La Palabra
¡¡Qué maravillosa facultad poseemos los seres humanos en el lenguaje!! y cuán a menudo la subvaloramos!
será que el consumismo no nos permite ver las riquezas inherentes a nuestra condición?
Cuántos de nosotros en algún momento de nuestras vidas, en que hemos querido expresar nuestro cariño a un ser querido, nos hemos esmerado en buscar y descubrir qué obsequio darle?
Se busca el regalo perfecto, que diga por sí solo cuánto amamos a esa persona, que le deje ver lo importante y valiosa que es para nosotros, y caemos en la rueda del consumo.....una y otra vez.
¿Nos hemos detenido a reflexionar que el lenguaje puede expresar esos sentimientos? y lo hermoso es que podemos hacer tangible ese cariño, por ejemplo, en una carta, un poema, un verso....el que quedará para siempre en la memoria de la persona amada, no se marchitará como una flor , ni se desgastará como un objeto.
La palabra es mágica, puede elevar un alma abatida, descubrir un nuevo amigo, cruzar fronteras, sacar del corazón un dolor que ni el mejor de los sicólogos puede hacer.
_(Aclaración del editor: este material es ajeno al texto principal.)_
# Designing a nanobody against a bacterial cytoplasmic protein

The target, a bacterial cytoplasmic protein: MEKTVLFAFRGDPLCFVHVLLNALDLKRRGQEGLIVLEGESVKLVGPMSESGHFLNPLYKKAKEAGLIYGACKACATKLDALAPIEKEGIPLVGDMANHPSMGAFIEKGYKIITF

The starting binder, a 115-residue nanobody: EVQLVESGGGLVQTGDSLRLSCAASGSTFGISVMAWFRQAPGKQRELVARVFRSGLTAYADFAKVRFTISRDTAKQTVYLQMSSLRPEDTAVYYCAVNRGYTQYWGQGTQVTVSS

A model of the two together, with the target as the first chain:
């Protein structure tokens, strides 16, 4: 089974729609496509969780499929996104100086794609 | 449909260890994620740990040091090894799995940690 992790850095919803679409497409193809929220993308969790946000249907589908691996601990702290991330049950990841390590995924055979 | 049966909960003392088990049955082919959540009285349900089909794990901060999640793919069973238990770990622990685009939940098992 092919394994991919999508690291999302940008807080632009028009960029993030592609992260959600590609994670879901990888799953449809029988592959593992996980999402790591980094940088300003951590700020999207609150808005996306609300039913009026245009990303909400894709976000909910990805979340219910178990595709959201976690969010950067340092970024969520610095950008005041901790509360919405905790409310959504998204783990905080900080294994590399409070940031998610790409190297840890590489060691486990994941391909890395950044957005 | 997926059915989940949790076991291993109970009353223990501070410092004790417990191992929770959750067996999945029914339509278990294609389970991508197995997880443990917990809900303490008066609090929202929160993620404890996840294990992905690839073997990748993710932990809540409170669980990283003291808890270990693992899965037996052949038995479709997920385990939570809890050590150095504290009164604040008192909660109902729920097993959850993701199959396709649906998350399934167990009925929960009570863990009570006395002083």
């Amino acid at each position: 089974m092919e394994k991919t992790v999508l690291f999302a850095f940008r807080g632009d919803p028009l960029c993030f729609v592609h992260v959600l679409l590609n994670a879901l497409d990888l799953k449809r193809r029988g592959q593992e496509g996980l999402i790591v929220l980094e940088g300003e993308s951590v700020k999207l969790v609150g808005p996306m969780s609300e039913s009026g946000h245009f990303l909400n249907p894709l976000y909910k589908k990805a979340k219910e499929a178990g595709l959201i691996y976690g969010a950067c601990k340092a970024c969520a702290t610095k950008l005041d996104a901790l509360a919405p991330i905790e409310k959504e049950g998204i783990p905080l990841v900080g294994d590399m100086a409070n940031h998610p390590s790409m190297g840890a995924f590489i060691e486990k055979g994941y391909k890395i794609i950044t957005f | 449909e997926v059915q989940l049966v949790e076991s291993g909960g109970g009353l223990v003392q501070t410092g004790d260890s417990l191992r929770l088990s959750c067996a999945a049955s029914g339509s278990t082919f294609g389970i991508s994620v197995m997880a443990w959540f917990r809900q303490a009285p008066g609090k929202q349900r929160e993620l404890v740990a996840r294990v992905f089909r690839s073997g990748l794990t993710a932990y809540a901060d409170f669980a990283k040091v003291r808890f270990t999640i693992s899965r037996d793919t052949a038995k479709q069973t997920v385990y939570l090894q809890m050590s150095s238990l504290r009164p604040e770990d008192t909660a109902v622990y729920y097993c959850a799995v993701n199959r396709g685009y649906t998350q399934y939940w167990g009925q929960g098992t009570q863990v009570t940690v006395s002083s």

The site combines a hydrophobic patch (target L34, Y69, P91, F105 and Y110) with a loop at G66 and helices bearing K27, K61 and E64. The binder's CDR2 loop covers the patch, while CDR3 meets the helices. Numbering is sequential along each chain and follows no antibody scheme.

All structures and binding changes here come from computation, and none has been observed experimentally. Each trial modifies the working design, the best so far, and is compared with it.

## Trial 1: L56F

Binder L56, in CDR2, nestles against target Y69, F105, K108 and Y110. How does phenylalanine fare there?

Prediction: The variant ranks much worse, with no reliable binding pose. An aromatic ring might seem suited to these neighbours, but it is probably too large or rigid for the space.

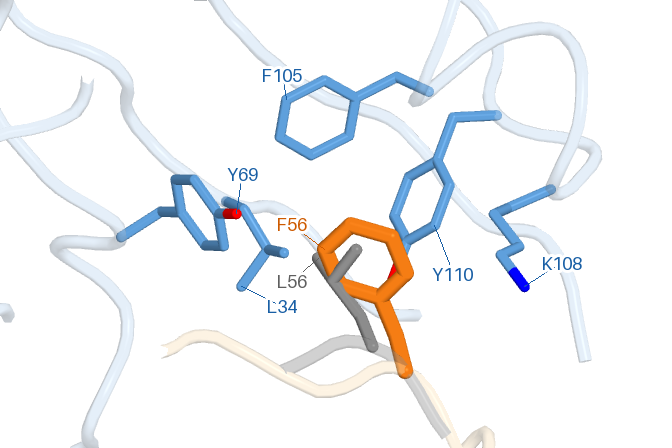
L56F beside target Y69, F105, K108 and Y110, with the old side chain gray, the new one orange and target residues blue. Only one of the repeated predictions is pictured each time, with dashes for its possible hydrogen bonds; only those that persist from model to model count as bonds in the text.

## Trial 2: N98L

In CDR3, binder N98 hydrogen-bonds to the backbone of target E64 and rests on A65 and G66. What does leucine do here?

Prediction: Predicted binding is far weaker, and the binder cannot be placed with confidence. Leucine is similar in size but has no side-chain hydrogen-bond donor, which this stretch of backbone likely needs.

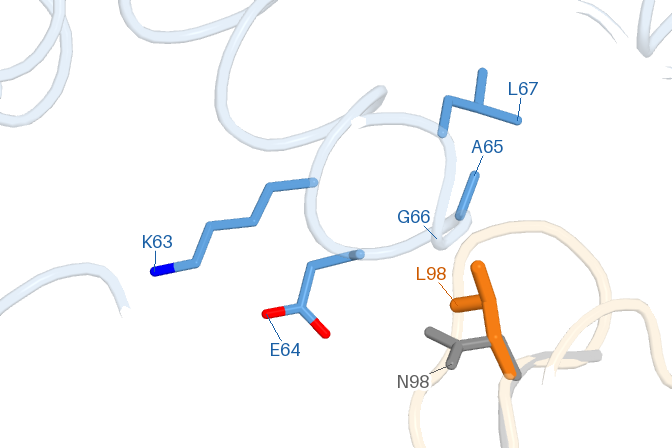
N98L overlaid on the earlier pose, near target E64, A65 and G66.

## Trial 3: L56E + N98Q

La palabra escrita o hablada nos transporta a lugares inimaginables, despierta sensaciones, sentimientos y es capaz de desconectarnos totalmente del entorno.
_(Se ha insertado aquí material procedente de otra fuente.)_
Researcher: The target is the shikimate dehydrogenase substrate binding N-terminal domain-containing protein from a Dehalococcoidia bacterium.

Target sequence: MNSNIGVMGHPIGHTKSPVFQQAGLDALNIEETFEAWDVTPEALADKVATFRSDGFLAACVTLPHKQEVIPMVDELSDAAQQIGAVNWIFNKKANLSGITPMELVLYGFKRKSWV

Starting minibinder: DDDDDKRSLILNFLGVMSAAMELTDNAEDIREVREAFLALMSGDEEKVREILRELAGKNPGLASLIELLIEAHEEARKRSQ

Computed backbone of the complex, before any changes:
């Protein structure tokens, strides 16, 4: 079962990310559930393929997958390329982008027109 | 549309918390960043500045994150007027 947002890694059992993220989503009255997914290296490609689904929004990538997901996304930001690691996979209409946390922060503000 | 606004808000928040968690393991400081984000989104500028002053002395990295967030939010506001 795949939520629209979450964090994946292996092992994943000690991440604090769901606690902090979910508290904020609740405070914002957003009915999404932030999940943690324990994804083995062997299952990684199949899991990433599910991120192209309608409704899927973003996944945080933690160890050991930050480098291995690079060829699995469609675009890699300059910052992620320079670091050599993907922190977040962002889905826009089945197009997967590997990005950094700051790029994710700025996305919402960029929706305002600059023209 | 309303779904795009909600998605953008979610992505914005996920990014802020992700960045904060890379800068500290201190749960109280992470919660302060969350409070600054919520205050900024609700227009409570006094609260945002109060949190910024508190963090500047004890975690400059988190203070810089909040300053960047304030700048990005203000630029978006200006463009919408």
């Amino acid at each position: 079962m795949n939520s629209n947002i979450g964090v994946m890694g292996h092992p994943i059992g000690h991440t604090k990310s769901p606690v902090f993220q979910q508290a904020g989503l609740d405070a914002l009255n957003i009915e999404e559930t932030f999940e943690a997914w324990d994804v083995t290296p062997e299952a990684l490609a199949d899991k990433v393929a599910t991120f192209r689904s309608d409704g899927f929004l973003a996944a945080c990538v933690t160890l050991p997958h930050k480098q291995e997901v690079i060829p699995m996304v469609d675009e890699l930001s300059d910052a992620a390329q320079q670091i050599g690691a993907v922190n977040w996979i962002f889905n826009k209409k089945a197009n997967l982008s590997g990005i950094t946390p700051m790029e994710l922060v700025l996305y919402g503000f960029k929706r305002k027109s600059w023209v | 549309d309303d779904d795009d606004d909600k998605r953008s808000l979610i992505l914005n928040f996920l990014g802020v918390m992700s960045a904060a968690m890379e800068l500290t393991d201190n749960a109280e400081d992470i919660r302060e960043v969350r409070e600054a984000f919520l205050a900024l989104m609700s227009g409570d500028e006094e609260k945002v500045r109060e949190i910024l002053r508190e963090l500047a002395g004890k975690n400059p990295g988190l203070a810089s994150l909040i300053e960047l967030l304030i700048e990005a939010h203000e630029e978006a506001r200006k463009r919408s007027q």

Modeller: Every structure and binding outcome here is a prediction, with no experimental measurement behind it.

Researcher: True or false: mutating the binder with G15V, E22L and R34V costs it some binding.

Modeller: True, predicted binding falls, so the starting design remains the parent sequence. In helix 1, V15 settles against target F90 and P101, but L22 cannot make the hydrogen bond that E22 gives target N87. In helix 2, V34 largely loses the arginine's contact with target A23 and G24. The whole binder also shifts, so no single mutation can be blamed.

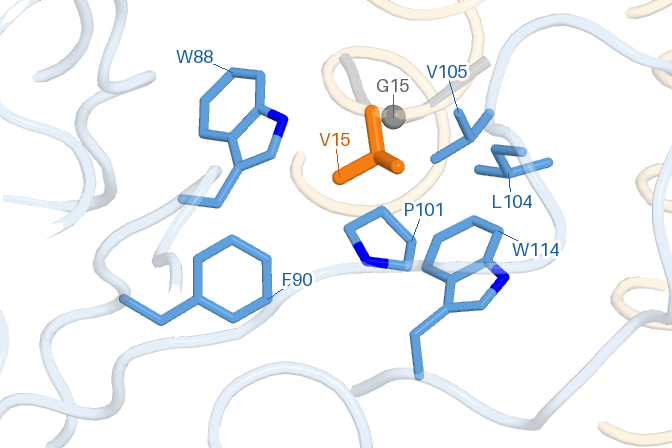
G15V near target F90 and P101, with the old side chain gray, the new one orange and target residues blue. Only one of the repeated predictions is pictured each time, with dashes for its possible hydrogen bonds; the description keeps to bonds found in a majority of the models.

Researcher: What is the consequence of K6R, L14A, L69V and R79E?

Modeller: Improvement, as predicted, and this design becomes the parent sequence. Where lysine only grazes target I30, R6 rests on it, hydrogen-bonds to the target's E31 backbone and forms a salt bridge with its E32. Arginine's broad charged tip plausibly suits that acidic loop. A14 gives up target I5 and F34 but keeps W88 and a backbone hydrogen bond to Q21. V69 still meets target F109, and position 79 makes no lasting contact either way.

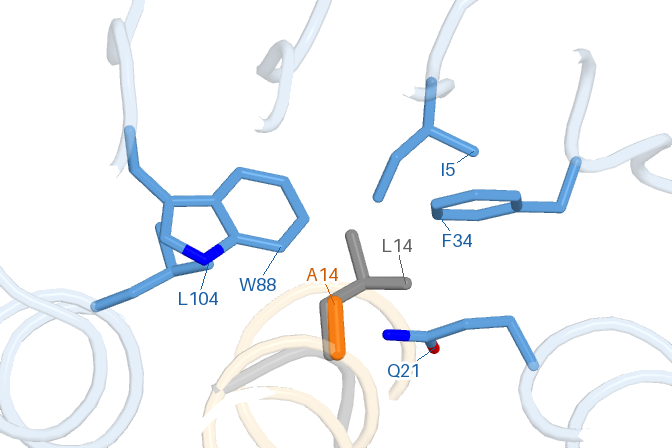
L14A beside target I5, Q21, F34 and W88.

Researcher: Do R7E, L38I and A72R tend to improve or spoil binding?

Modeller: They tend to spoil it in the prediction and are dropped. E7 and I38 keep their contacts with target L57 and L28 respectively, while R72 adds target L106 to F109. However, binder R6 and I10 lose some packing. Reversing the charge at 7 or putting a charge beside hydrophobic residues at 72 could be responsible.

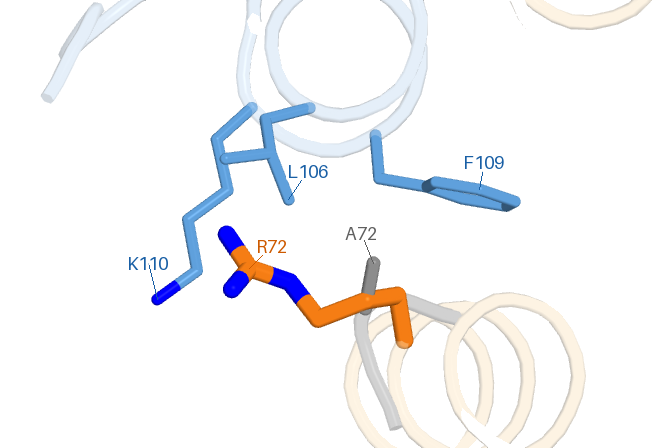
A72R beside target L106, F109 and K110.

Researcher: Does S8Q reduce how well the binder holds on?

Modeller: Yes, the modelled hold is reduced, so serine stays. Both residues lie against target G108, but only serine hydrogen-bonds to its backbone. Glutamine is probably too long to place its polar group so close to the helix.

No dudemos en usar el lenguaje, las palabras no necesitan profesionalismo, salen del alma, y llevarán al otro todo el cargamento de cariño, amistad, ternura que quieres dar, el destinatario de este obsequio, no olvidará jamás, si lo que dijiste fue sincero y limpio.
Pasarán los años, las cosas materiales habrán cumplido su ciclo y ya no existirán, pero lo que dijiste con el corazón perdurará para siempre... y ¿quién sabe si acompañará al otro más allá de la vida?